▽

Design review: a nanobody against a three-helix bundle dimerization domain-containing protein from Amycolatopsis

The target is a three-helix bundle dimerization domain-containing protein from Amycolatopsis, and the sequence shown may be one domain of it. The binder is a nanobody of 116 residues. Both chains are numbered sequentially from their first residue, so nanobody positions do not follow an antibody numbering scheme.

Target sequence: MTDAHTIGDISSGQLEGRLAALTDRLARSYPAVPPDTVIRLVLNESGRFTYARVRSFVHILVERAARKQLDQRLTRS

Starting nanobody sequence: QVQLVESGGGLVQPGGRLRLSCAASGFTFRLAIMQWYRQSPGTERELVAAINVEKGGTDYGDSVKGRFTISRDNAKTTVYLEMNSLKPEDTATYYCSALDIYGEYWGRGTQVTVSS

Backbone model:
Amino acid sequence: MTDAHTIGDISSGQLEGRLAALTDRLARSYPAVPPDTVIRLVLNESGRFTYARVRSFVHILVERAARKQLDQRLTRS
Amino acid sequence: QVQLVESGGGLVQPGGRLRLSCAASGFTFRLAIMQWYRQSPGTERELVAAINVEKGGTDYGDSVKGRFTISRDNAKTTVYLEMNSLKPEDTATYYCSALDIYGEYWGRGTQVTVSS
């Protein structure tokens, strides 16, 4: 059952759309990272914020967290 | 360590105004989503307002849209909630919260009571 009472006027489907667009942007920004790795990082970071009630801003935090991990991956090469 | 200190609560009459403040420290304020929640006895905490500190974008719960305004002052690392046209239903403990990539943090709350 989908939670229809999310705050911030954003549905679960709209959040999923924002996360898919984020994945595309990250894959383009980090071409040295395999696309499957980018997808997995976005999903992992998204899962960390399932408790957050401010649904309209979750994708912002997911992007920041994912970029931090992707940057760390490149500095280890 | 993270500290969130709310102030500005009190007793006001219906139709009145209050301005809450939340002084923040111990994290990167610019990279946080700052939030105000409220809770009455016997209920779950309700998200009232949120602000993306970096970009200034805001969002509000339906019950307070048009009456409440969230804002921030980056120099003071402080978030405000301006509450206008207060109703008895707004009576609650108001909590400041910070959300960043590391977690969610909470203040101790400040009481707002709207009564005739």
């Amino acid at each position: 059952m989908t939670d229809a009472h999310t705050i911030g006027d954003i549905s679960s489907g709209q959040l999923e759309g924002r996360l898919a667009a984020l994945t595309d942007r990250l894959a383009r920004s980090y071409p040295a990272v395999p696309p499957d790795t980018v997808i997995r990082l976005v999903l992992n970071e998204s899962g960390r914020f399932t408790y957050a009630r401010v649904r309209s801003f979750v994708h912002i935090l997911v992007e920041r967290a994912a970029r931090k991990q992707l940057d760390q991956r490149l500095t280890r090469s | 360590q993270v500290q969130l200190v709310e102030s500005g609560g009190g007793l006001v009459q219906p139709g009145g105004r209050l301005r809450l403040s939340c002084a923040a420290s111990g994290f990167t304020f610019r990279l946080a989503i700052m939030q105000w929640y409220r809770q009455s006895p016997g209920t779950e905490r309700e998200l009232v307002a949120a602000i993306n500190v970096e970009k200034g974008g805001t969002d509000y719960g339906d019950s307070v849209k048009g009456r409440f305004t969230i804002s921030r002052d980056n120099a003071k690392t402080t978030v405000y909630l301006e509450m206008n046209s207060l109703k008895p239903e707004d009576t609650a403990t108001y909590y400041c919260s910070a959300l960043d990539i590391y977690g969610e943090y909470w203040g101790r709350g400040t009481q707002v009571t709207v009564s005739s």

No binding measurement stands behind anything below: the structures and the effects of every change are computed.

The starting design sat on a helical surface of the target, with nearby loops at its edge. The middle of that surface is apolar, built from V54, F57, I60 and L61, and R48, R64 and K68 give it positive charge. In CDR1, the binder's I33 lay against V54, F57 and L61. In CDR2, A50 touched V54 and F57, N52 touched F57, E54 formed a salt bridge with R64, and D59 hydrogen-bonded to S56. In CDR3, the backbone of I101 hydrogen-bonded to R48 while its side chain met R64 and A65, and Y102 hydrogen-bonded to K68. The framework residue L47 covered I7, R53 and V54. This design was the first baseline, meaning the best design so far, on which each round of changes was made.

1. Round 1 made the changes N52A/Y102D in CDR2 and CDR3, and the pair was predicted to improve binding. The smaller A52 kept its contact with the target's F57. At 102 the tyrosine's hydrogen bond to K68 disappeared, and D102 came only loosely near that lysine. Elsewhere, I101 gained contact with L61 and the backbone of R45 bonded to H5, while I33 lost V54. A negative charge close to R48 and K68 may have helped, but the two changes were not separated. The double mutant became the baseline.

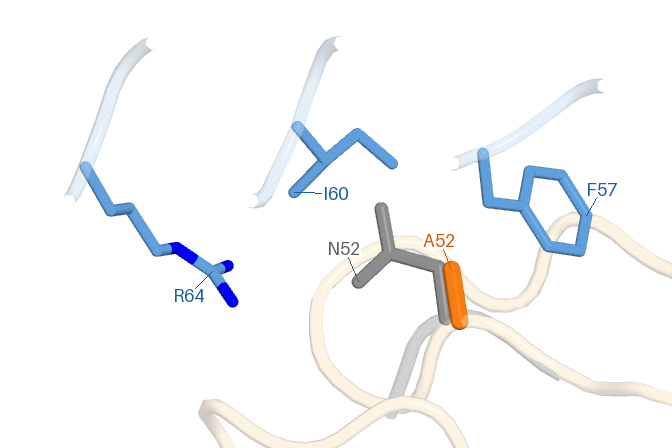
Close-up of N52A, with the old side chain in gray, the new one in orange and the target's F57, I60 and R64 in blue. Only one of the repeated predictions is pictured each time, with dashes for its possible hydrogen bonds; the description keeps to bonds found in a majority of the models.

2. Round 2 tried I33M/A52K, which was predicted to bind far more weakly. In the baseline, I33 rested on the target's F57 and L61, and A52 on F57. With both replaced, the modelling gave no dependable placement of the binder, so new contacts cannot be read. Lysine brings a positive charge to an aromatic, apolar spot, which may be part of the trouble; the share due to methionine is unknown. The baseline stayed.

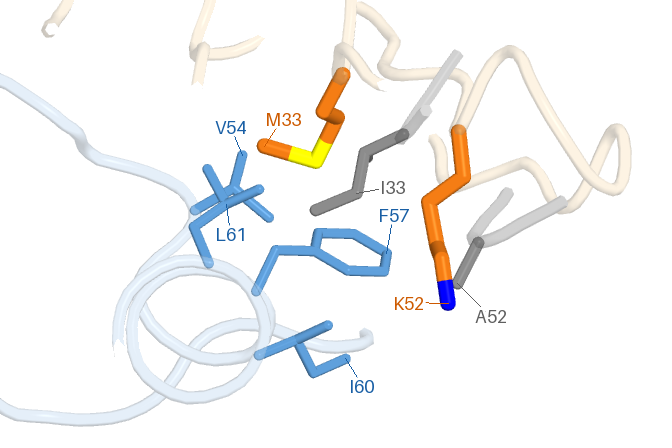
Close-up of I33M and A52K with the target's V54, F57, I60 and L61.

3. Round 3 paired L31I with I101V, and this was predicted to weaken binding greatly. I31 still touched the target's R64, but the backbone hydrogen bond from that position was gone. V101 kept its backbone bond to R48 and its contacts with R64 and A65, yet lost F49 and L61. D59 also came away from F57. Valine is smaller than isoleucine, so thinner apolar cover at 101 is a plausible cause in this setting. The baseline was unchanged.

△

▸ WORK REQUIRED
Nothing but the lines from the one with "The starting design" to the one with "Close-up of N52A, with" above, both included, should be transcribed, exactly and without pictures.

▸ WRITTEN ANSWER
The starting design sat on a helical surface of the target, with nearby loops at its edge. The middle of that surface is apolar, built from V54, F57, I60 and L61, and R48, R64 and K68 give it positive charge. In CDR1, the binder's I33 lay against V54, F57 and L61. In CDR2, A50 touched V54 and F57, N52 touched F57, E54 formed a salt bridge with R64, and D59 hydrogen-bonded to S56. In CDR3, the backbone of I101 hydrogen-bonded to R48 while its side chain met R64 and A65, and Y102 hydrogen-bonded to K68. The framework residue L47 covered I7, R53 and V54. This design was the first baseline, meaning the best design so far, on which each round of changes was made.

1. Round 1 made the changes N52A/Y102D in CDR2 and CDR3, and the pair was predicted to improve binding. The smaller A52 kept its contact with the target's F57. At 102 the tyrosine's hydrogen bond to K68 disappeared, and D102 came only loosely near that lysine. Elsewhere, I101 gained contact with L61 and the backbone of R45 bonded to H5, while I33 lost V54. A negative charge close to R48 and K68 may have helped, but the two changes were not separated. The double mutant became the baseline.

Close-up of N52A, with the old side chain in gray, the new one in orange and the target's F57, I60 and R64 in blue. Only one of the repeated predictions is pictured each time, with dashes for its possible hydrogen bonds; the description keeps to bonds found in a majority of the models.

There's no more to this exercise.